▸ **Your instructions**
Copy the lines below verbatim. Begin with the first and end with the line containing "Here is the".
--------
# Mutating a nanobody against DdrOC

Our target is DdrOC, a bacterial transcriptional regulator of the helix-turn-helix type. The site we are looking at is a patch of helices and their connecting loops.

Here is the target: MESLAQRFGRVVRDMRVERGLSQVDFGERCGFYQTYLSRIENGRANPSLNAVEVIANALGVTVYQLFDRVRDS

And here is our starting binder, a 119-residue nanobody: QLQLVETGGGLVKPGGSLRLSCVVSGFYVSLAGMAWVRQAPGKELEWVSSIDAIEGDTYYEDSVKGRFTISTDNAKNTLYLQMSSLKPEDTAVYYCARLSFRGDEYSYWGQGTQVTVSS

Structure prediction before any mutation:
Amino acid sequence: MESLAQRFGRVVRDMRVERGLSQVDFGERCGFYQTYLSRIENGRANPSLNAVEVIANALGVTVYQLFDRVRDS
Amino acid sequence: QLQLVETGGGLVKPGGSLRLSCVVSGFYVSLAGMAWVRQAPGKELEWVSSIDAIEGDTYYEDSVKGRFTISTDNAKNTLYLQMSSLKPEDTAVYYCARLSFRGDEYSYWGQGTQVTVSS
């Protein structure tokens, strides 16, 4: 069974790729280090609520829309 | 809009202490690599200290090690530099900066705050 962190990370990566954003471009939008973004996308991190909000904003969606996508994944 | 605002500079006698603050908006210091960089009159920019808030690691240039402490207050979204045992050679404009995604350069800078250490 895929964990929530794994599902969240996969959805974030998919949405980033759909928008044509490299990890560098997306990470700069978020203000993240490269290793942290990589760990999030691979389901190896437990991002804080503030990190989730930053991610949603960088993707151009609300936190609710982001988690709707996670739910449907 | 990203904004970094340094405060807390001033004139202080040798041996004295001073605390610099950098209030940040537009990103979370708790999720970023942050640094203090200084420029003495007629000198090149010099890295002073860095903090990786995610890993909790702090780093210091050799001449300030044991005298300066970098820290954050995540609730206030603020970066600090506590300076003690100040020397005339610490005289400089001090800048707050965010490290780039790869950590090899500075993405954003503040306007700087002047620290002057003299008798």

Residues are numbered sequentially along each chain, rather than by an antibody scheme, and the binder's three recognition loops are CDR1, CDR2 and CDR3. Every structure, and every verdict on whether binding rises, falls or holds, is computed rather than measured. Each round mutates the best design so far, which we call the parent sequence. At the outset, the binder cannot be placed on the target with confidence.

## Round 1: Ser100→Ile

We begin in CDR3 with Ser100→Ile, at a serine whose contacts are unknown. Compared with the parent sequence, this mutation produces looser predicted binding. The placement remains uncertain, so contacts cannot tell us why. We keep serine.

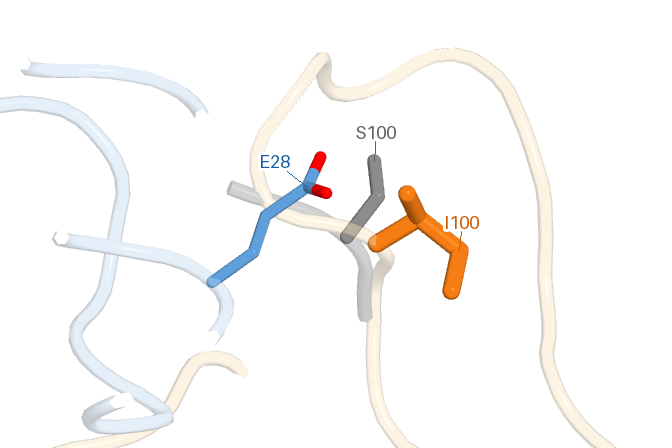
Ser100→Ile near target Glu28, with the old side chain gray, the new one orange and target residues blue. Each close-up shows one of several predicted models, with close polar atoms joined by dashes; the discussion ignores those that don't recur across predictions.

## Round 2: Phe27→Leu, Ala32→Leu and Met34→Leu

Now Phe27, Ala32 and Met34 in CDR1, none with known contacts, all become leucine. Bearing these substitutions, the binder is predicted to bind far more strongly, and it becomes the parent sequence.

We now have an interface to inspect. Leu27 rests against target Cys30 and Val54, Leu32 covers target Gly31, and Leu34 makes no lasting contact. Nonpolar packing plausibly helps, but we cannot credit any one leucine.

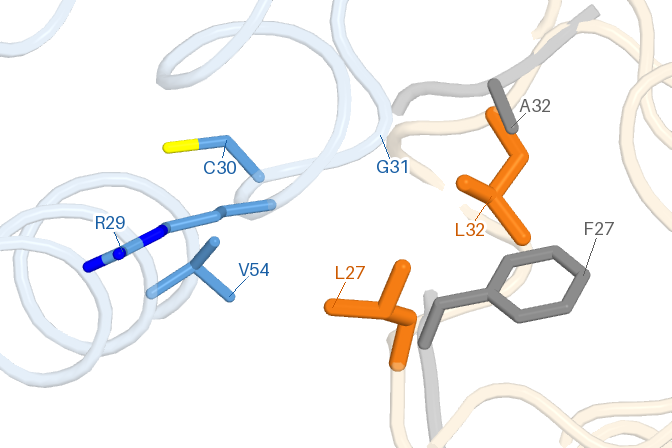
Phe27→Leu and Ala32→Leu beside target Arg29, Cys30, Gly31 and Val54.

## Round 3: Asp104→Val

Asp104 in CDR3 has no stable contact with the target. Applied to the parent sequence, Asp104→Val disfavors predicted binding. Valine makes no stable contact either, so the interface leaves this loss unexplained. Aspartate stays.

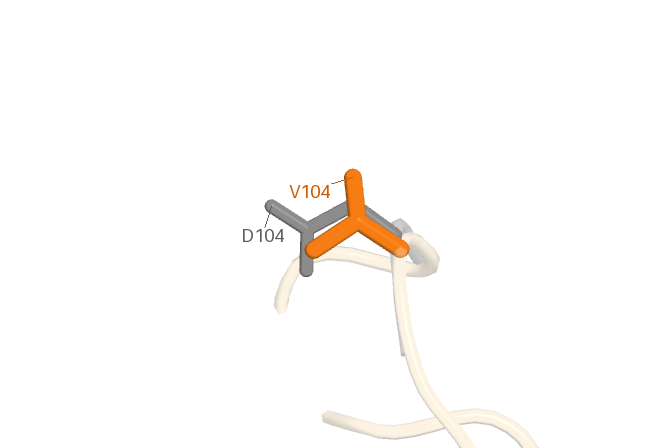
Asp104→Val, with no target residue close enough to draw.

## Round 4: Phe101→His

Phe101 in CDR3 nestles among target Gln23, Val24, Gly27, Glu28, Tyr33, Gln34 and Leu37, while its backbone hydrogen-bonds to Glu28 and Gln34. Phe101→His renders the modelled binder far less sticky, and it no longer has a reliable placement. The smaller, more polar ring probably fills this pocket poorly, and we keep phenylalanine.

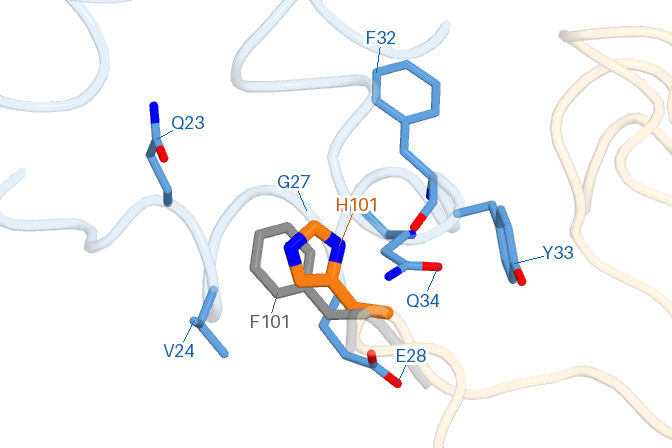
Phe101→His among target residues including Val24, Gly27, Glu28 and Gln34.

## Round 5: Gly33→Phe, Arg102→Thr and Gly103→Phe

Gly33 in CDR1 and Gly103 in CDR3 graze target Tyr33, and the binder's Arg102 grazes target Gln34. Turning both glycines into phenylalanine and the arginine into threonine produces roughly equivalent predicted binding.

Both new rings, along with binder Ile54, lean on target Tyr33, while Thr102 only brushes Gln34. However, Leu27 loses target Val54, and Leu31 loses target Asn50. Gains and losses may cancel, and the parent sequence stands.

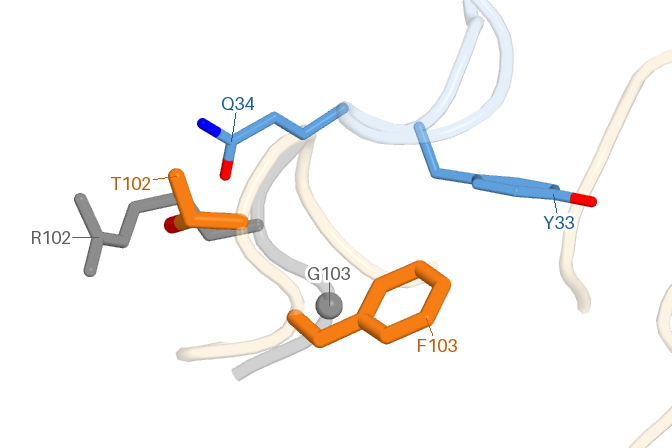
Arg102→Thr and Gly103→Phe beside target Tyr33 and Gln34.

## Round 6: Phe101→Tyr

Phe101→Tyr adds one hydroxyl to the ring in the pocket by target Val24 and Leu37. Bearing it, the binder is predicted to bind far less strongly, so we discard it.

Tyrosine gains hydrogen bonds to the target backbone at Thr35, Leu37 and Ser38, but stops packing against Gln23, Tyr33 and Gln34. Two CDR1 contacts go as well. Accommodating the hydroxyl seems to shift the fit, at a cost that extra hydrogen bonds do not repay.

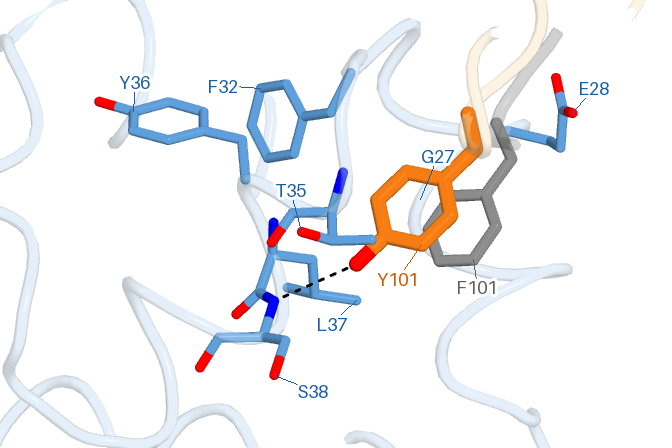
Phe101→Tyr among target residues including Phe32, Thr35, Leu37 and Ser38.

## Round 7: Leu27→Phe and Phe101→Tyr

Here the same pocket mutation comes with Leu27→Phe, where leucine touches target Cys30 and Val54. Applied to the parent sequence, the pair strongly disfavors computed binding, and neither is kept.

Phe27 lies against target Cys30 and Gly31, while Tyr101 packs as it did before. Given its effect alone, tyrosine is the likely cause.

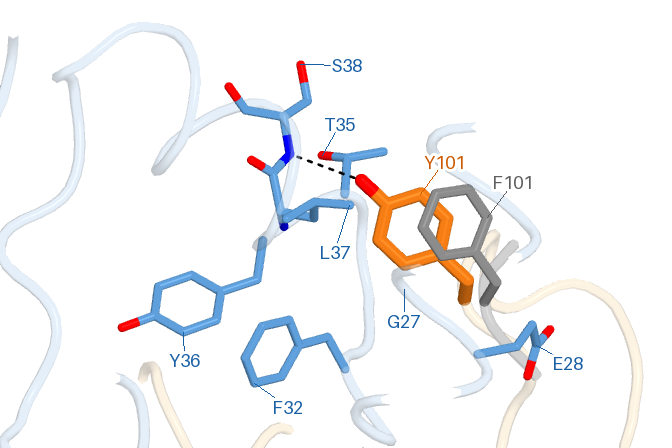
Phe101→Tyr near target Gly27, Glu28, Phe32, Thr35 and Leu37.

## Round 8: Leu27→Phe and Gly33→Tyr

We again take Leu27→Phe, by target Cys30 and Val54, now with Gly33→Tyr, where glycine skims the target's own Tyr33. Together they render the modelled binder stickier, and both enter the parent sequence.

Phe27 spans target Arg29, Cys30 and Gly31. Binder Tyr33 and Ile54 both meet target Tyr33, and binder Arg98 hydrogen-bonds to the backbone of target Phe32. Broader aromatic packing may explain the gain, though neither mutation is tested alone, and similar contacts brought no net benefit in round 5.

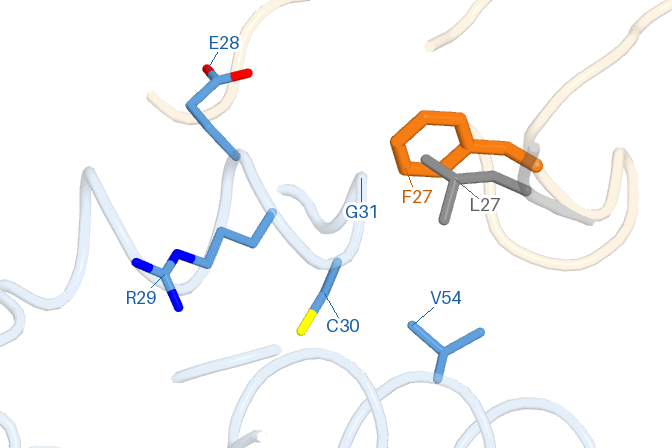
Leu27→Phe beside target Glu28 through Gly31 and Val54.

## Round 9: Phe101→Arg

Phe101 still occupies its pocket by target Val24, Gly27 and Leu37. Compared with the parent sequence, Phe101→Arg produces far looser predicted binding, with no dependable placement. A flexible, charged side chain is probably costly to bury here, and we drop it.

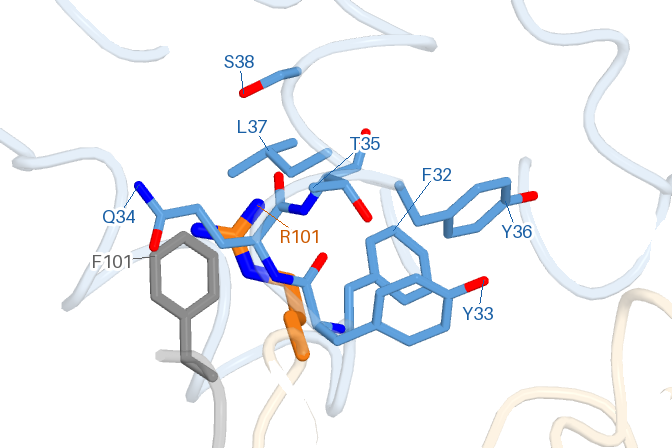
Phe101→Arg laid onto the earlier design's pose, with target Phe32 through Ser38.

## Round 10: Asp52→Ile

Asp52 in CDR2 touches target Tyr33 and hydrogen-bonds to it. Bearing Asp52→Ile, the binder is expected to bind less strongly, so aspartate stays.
--------
▸ **Task response**
# Mutating a nanobody against DdrOC

Our target is DdrOC, a bacterial transcriptional regulator of the helix-turn-helix type. The site we are looking at is a patch of helices and their connecting loops.

Here is the target: MESLAQRFGRVVRDMRVERGLSQVDFGERCGFYQTYLSRIENGRANPSLNAVEVIANALGVTVYQLFDRVRDS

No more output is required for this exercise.